==== MATERIAL PROVIDED

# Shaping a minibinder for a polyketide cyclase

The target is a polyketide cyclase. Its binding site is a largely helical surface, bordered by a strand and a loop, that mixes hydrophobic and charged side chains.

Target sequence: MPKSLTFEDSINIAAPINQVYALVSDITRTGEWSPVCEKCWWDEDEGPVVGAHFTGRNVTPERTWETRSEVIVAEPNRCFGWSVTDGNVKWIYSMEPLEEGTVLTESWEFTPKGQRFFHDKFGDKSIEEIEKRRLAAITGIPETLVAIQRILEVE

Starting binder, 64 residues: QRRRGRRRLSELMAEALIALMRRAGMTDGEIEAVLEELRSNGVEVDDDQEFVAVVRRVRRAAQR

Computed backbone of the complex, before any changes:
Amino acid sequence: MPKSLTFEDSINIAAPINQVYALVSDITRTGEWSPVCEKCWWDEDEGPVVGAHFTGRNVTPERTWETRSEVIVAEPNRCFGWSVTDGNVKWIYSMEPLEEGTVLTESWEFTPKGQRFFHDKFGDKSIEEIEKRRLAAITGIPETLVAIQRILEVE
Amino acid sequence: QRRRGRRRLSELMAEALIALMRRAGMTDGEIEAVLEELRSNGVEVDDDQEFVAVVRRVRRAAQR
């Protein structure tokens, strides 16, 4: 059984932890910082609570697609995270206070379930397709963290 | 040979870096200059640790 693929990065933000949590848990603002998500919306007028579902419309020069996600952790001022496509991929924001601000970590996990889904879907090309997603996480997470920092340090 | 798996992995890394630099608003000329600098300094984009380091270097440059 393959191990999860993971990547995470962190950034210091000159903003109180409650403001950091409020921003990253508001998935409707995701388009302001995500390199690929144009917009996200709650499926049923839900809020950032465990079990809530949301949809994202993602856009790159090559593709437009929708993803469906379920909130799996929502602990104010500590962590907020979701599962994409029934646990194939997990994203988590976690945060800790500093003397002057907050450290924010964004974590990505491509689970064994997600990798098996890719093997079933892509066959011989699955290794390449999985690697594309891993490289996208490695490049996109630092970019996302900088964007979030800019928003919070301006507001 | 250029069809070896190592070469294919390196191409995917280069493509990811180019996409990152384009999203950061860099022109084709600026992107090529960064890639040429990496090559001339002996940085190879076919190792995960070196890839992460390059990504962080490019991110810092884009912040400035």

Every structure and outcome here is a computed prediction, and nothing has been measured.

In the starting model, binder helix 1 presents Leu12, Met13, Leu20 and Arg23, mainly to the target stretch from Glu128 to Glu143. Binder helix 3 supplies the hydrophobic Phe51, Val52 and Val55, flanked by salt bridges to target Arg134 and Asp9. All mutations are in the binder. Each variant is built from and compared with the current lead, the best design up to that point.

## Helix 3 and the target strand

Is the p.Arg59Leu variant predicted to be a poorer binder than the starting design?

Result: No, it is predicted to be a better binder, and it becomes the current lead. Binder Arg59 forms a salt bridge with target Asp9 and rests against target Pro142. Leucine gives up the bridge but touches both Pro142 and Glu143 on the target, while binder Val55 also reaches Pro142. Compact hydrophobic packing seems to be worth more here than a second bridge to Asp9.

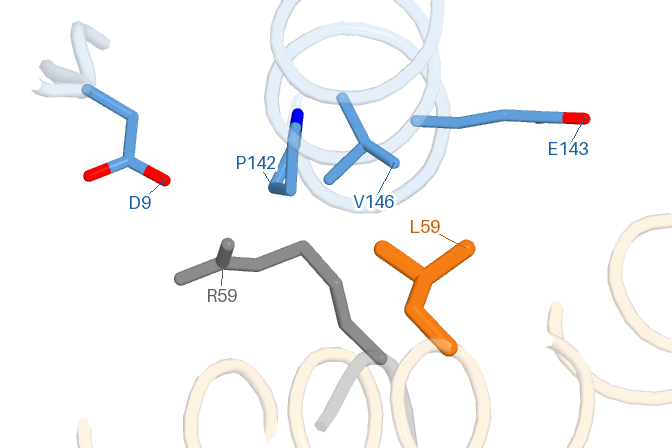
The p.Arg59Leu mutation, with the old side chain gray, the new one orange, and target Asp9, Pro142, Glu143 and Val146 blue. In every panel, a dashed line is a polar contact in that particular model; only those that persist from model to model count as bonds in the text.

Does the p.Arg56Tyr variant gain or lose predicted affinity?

========

- [PROBLEM TO WORK ON] In how many lines above does the word "design" appear? Answer with only the number.

- [WRITTEN ANSWER] 2